The so-called Turkish model, in which the military provides the space for secular democracy to thrive, is built on the assumption that the decades of military tutelage in Turkey were beneficial. The army, the thinking goes, served as an important check on elected governments until Turkish democracy had matured to the point that it could run on its own. In fact, military rule in Turkey, particularly following the 1980 coup, did the opposite. For one, it brought the torture, imprisonment, and disappearance of thousands upon thousands of Turkish citizens. In addition, although the coup had enormous public support behind it — much like the recent one in Egypt — it did not lead to political utopia. No country can be democratic until there are no unelected bodies with power over elected officials. So long as the Turkish military had the ultimate veto, elected governments had to look over their shoulders, which, in turn, damaged state and civil society institutions. Kemalist judges relied on the army to further their interests, Turkish media became part and parcel of a climate of censorship, and state institutions remained immature.

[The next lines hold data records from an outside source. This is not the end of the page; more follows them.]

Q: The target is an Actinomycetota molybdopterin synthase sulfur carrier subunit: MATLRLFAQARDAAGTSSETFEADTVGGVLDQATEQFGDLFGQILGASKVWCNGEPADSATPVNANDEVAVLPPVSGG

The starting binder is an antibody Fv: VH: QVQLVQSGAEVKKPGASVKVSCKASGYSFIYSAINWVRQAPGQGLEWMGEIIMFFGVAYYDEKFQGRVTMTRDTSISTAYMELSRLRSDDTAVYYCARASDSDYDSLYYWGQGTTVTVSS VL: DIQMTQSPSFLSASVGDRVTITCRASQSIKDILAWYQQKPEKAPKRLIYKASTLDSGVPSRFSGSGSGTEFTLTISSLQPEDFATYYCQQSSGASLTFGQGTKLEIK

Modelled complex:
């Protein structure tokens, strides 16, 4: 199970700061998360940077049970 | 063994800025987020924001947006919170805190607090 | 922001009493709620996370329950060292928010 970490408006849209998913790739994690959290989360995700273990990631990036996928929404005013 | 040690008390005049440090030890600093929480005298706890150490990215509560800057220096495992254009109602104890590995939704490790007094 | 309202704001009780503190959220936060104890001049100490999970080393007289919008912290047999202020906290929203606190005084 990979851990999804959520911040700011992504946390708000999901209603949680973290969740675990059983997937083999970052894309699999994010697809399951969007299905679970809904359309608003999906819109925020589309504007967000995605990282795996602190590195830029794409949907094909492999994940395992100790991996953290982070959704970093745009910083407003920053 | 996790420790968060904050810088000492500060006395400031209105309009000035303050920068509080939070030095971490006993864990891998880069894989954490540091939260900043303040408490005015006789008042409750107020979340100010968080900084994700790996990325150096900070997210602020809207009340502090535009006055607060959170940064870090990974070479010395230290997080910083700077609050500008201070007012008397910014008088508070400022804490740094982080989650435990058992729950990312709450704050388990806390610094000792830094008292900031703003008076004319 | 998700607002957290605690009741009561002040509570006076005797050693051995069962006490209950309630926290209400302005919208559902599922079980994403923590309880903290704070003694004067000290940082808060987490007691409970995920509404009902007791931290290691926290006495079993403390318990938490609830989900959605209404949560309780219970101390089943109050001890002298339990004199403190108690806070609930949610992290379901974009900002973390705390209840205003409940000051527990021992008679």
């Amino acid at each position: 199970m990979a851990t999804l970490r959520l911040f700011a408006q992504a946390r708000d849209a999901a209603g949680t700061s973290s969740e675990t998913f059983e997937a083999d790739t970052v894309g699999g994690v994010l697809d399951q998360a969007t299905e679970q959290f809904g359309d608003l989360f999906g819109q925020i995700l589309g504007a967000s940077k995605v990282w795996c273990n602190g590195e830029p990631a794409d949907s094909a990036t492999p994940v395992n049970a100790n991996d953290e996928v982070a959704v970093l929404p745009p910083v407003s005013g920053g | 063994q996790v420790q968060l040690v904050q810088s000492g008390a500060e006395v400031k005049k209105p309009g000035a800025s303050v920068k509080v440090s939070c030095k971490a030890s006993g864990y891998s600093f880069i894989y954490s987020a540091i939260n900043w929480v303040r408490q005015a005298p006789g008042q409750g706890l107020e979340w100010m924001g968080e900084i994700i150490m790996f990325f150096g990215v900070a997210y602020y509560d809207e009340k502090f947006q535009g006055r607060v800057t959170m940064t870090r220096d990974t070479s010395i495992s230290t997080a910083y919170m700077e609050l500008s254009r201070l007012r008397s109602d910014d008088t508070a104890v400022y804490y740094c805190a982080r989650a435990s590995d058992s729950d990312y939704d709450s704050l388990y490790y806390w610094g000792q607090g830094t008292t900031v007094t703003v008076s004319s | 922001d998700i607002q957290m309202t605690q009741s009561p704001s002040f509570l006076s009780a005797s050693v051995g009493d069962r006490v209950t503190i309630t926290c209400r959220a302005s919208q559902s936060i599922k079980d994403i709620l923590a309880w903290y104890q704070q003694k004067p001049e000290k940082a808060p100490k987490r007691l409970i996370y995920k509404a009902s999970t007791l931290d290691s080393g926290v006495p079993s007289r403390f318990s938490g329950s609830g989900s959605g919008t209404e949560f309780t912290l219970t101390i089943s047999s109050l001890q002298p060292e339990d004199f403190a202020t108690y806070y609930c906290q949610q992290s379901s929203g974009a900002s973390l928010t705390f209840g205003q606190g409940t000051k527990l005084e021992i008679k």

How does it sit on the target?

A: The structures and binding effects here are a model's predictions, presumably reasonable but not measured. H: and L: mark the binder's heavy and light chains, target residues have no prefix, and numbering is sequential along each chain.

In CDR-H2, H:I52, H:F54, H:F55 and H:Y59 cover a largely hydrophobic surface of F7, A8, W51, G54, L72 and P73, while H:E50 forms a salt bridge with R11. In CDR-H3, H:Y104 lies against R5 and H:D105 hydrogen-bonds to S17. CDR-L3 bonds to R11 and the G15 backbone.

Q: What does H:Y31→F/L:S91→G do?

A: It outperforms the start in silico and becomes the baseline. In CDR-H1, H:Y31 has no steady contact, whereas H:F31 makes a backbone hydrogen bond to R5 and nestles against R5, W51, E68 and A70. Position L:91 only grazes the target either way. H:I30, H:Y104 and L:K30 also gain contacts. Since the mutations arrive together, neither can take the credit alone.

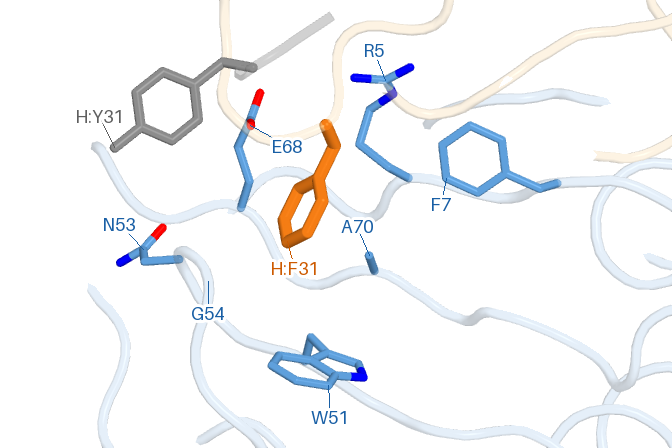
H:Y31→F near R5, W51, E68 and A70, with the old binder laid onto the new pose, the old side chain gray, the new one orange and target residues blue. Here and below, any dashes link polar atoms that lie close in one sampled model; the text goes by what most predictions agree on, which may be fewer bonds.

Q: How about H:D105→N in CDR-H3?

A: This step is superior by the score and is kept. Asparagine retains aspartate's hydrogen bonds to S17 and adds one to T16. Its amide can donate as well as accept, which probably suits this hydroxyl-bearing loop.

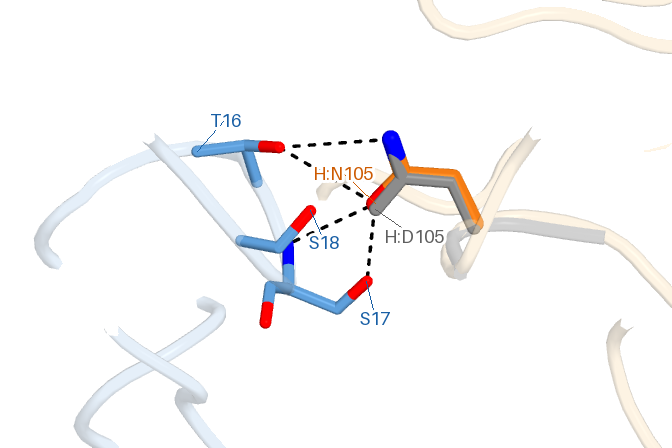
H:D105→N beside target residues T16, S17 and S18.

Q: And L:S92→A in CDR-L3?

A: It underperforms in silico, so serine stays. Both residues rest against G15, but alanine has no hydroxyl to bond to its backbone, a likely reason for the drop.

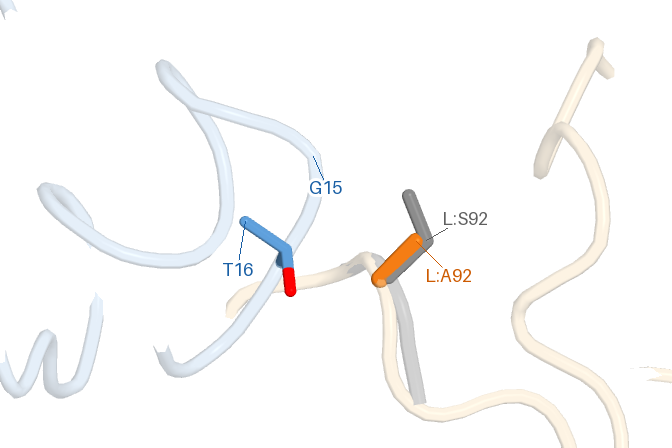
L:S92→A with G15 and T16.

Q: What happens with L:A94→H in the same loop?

The argument that the Turkish military was solely out to protect the secular character of the Turkish state is also flawed. Much like the Egyptian army, Turkish officers were looking to protect their place in the system and their own privileges. It is true that the military coup plotters in 1960 talked about rescuing Turkish democracy from religious ideologues, and that they returned power to elected civilians in less than two years. But it is also indisputable that the junior officers who carried out the coup had done so because the government had been neglecting the armed forces’ upkeep, so that it was in a shabby state compared to its NATO counterparts. The 1960 coup was as much about protecting the military’s prime position within the state as it was about protecting the state itself. In the case of Egypt, the fact that the Egyptian military worked with the Muslim Brotherhood until doing so was no longer convenient speaks volumes about whether the army has an ideological agenda, or a self-interested one. The military may not want to govern. But it also does not necessarily want genuine democracy in Egypt.
To keep reading the rest of the article, including the factors that helped push the military out in Turkey but that do not exist in Egypt, click here.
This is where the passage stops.